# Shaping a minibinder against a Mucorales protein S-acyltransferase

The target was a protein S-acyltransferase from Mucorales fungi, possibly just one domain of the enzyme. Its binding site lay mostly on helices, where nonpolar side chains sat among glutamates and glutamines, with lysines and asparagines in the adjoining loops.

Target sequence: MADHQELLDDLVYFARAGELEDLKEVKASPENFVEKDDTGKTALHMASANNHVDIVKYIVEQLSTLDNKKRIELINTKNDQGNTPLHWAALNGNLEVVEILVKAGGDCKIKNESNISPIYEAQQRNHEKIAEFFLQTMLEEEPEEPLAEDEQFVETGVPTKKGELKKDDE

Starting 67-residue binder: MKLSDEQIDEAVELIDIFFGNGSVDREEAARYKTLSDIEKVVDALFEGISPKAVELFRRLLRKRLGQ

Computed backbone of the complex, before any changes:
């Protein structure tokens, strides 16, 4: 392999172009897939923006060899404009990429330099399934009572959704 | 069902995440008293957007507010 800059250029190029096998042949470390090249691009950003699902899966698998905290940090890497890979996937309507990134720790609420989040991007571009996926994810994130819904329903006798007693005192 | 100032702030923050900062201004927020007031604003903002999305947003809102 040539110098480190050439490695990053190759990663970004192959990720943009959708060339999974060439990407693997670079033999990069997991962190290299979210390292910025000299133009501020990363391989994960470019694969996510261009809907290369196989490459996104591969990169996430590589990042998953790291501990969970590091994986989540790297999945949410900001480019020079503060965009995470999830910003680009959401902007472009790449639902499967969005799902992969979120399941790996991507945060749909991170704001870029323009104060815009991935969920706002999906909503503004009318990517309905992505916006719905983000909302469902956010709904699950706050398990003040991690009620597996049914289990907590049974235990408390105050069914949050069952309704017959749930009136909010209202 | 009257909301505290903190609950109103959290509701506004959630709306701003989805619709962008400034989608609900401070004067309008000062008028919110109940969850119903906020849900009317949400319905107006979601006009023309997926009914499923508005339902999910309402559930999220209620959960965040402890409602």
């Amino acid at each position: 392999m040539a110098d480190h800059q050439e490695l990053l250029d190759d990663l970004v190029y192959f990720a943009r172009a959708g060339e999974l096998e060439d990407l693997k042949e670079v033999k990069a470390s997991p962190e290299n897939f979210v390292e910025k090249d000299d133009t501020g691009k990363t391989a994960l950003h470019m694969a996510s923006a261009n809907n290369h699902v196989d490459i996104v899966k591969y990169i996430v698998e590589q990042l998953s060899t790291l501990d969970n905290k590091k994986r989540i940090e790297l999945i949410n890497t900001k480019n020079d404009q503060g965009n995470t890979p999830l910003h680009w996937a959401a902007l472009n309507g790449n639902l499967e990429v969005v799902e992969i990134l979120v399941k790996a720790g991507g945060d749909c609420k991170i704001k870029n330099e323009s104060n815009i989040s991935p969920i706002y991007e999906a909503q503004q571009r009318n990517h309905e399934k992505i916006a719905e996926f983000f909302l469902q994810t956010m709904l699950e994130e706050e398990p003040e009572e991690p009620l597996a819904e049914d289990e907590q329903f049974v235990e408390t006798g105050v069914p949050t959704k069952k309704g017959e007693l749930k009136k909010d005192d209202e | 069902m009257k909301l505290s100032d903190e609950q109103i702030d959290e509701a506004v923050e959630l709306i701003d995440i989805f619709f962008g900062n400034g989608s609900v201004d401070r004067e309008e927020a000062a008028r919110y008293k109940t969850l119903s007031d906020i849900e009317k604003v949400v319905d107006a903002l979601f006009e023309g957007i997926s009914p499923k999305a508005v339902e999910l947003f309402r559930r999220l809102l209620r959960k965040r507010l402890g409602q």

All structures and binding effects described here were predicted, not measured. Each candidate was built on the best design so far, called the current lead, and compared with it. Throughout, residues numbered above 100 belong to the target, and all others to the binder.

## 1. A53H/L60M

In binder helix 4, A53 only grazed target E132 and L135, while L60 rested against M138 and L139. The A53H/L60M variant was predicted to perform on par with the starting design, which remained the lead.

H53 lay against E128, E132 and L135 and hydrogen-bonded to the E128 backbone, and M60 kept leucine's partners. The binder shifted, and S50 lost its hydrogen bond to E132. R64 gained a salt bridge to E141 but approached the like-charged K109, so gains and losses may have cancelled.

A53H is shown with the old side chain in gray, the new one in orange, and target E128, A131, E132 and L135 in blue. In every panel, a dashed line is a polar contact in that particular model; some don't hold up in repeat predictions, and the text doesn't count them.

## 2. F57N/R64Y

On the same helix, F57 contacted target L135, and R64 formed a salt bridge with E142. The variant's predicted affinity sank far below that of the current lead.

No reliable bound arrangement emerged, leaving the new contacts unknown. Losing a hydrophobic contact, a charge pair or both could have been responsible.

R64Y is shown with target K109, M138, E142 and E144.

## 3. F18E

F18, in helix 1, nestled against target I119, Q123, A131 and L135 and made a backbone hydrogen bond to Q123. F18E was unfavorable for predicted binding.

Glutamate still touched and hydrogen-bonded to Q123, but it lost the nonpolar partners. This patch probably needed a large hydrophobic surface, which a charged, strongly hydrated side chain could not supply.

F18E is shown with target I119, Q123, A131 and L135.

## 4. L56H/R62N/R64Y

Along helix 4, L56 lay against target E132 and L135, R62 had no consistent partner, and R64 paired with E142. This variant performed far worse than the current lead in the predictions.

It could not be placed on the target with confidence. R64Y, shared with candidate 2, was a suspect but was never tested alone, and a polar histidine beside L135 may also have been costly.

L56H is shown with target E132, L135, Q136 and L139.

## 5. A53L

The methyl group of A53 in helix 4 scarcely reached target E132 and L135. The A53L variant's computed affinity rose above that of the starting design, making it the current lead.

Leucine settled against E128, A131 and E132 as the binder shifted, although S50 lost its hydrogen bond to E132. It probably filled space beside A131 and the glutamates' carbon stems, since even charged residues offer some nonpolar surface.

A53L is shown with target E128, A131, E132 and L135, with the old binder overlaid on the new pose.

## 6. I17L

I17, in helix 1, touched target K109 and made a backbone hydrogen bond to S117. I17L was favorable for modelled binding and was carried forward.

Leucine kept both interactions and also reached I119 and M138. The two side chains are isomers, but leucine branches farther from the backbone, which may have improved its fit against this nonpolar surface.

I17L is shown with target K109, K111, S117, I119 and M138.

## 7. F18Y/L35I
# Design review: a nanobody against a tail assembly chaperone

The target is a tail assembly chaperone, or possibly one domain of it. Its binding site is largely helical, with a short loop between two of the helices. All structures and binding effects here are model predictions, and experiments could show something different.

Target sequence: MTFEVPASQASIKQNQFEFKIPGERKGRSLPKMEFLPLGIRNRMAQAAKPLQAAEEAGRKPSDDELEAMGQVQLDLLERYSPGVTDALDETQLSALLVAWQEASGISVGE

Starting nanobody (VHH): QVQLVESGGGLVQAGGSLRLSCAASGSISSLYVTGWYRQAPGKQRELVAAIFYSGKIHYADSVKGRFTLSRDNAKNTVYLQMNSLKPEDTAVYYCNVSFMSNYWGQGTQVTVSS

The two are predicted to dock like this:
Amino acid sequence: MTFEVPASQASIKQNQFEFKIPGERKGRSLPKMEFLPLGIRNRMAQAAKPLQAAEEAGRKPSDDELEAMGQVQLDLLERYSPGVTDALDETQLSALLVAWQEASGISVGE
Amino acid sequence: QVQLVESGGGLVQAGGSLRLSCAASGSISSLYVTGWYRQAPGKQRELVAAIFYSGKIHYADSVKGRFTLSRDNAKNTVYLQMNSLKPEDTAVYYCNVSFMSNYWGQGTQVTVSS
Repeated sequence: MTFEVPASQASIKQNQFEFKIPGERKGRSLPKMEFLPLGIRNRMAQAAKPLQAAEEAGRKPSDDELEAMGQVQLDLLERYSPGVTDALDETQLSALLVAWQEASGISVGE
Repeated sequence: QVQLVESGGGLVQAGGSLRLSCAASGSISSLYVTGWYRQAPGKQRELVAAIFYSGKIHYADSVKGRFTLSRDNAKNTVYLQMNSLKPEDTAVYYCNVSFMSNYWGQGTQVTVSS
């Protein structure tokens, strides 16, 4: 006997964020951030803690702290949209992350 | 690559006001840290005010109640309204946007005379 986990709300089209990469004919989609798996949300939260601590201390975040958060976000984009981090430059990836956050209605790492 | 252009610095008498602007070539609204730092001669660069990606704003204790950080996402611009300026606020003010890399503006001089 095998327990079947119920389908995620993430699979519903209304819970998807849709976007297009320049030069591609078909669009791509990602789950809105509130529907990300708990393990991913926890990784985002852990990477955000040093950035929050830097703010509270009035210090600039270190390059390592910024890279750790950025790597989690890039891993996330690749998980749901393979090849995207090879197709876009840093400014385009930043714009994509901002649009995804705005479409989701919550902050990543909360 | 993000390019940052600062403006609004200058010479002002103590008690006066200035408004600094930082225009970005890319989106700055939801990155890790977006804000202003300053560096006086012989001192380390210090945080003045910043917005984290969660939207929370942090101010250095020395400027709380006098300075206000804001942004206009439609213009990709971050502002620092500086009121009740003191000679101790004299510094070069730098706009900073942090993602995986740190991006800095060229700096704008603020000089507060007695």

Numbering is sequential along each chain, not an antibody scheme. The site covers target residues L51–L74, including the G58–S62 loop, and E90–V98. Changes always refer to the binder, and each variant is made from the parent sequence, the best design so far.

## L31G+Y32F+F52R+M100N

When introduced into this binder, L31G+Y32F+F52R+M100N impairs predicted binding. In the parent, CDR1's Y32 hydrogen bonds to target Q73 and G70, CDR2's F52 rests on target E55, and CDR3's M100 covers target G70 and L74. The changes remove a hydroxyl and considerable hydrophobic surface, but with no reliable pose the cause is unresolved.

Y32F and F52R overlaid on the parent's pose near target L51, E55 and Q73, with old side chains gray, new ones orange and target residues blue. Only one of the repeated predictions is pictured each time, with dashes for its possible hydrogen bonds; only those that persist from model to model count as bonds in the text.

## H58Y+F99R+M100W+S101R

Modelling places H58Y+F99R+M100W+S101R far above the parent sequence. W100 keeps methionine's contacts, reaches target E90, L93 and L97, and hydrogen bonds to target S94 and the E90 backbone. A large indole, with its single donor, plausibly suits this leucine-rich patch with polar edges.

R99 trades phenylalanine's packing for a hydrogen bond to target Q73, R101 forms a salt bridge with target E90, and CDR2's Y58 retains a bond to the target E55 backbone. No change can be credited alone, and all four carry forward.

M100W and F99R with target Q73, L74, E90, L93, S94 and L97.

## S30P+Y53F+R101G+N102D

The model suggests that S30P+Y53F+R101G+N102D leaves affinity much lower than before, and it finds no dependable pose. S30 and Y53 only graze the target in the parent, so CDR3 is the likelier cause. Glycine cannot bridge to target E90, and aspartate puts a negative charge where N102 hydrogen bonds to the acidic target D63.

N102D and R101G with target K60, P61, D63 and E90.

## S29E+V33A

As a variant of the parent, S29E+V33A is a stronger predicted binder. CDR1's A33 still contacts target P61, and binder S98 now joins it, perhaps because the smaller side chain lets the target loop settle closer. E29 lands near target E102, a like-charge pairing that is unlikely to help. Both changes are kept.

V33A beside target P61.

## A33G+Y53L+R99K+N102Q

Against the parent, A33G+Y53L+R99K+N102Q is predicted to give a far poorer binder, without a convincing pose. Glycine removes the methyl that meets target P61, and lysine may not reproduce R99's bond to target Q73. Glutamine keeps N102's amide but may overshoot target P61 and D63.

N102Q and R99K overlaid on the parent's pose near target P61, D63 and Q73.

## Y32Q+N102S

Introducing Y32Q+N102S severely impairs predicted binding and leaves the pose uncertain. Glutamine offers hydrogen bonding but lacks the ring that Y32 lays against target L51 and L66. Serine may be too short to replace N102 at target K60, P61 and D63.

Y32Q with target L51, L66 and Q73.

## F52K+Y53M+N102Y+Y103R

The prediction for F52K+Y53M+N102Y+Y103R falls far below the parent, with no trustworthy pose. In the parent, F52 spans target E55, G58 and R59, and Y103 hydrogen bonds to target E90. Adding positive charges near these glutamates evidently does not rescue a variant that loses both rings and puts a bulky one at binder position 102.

Try it: For every line of the material above that contains the word "nanobody", show the line.

Answer to this problem:
# Design review: a nanobody against a tail assembly chaperone
Starting nanobody (VHH): QVQLVESGGGLVQAGGSLRLSCAASGSISSLYVTGWYRQAPGKQRELVAAIFYSGKIHYADSVKGRFTLSRDNAKNTVYLQMNSLKPEDTAVYYCNVSFMSNYWGQGTQVTVSS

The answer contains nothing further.